Elle le rencontra sur son lieu de travail, à la cafétéria.
Mr tout le monde était fonctionnaire administratif. Poli, correct, de ces hommes qui ne commettront jamais aucun écart de langage,de conduite.
Ils étaient donc collègues mais pas dans le même département.
Comme d'habitude l'islam devient vite le sujet central de la conversation, plus inquisiteur, que curieux
Comme toujours, en bonne musulmane, elle se retrouva vite en position défensive, son argumentation préférée.
Couscous royal ou thé à la menthe? Il était plutôt thé. Et pour cause, il était allergique au café.
Mr tout le monde est du genre distant, hautain et réservé.
Ils se croisèrent quelques fois, lors de meeting ou autres sans affinités particulières, sans soucis majeurs, sans réelle conversation.
Et la crise financière tomba.
Monsieur fut mis au chômage partiel et elle continua son travail de communication.
Le personnel étant réduit de presque moitié, les survivants devaient travailler deux fois plus, deux fois plus vite, voire même se lancer dans des activités nouvelles. C'est au cours d'une de ces nouvelles activité, qu'elles se bloqua l'épaule dans une machine .
Arrivée en urgence à l'hôpital, le diagnostic fut sans appel: il faut opérer d'urgence.
Branle bas de combat: anesthésie, bloc , 1 heures d'opération, 2 heures en salle de réveil et ..retour à la chambre.
La douleur était lancinante et elle la ressentait fortement , par intermittence, entre deux assoupissement, deux éveils ou deux évanouissements, tellement longs qu'ils pouvaient s'apparenter à un coma.
Dans une semi-vie, ne sachant pas vraiment, ni de manière certaine si elle était morte ou vivante, elle se voyait allongée sur une table , seule au milieu d'une salle vide et immense.

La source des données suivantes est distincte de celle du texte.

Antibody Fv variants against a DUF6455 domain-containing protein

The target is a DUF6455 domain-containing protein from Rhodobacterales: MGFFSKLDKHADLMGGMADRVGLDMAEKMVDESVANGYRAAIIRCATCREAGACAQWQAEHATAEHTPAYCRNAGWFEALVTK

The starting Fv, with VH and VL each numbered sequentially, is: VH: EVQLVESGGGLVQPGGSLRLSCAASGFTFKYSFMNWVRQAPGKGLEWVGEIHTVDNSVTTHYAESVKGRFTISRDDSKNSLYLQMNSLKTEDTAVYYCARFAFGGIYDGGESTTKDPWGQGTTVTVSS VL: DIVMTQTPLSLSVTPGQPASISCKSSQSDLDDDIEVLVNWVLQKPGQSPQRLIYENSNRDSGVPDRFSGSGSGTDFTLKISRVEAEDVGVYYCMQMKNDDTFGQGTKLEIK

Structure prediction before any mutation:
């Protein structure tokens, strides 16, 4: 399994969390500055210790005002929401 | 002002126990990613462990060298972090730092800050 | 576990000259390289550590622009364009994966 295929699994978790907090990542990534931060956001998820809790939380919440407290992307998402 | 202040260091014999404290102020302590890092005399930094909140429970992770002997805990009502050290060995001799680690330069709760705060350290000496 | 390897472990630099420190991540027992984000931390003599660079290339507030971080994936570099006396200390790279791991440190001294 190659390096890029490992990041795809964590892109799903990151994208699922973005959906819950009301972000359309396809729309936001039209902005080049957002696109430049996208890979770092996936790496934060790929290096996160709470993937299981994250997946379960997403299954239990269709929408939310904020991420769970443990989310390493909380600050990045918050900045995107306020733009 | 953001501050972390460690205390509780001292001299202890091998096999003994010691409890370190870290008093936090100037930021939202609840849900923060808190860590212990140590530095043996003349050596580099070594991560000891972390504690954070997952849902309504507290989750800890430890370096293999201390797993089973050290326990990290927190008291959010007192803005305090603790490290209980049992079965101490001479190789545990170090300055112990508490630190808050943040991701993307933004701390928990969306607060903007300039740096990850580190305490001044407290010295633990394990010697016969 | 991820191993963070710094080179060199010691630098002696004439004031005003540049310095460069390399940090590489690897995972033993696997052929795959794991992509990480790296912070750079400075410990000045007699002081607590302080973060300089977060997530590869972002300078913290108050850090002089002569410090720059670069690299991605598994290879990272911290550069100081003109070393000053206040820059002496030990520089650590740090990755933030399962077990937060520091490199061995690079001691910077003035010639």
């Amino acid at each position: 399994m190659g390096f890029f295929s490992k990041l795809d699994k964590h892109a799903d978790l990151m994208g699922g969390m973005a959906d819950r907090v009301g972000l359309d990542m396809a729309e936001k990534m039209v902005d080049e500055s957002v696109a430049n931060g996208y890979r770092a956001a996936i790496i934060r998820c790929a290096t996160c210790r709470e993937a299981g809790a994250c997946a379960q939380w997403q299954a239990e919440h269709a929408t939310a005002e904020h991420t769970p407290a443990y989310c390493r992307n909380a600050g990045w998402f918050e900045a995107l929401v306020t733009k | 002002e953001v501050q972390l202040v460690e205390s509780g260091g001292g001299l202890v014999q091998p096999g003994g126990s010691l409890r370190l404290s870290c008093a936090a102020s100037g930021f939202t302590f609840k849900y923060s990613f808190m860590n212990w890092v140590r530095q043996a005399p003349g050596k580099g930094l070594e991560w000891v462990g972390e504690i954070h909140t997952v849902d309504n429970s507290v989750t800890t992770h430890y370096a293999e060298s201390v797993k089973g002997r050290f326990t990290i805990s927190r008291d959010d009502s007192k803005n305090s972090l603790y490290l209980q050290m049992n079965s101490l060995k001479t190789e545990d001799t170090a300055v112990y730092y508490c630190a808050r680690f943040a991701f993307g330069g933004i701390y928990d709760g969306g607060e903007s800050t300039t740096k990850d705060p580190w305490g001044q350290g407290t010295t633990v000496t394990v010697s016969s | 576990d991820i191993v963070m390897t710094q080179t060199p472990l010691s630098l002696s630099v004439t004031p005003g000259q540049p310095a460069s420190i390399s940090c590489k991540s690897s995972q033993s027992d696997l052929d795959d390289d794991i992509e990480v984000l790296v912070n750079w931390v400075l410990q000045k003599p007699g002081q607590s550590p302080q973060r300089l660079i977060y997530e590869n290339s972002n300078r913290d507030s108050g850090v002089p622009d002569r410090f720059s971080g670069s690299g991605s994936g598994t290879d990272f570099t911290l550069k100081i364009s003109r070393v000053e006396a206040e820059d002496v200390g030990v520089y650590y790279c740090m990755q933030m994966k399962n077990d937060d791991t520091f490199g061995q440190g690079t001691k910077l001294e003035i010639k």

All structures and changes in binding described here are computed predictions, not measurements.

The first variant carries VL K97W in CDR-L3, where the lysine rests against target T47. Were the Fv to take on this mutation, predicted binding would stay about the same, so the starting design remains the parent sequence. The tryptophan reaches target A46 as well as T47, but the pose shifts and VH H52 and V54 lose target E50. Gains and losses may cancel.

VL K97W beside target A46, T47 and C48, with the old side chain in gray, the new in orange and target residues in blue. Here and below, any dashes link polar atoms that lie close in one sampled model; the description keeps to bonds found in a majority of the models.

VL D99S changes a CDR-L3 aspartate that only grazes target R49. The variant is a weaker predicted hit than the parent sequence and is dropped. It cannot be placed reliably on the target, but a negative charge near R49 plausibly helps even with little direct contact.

Paniquée , ne sachant dans quelles conditions elle avait trépassée , elle se mit à réciter frénétiquement la chahada..on ne sait jamais...
Tant qu'il y a de la vie , il y de l'espoir..mais ou est la vie ..qu'est-ce que la vie...
N'étant pas très érudite en islam, elle ne savait , se demandait dans quelle station elle était et s'attendait , à tout moment à voir les Mounkir et Nakir.
Mais contre toute attente, elle le vit , lui , Mr tout le monde...vêtu d'une longue cape rouge , les yeux sortant des orbites, aussi effrayant qu'un martien
Elle eut du mal à le reconnaitre parmi ses disciples pareillement accoutrés avec des capes de diverses couleurs .
Parlant un langage qu'elle ne comprenait pas, ils n'en étaient pas mois inquiétant.
Elles se sentait aspirer le cheveux, dépossédée de ses pensées, sans même dire un mot, omettre un son.
S'en suivait une concertation de bouche à oreille entre eux , très cérémoniale, très solennelle.
Et quand il vint la chercher, c'est presque sans énergie et sans vie qu'elle le suivit jusqu'au balcon.
Montez sur la balustrade lui dit-il.
Elle s'exécuta comme une gymnaste , elle qui avait peur du vide et se maintint en équilibre telle une funambule de renom.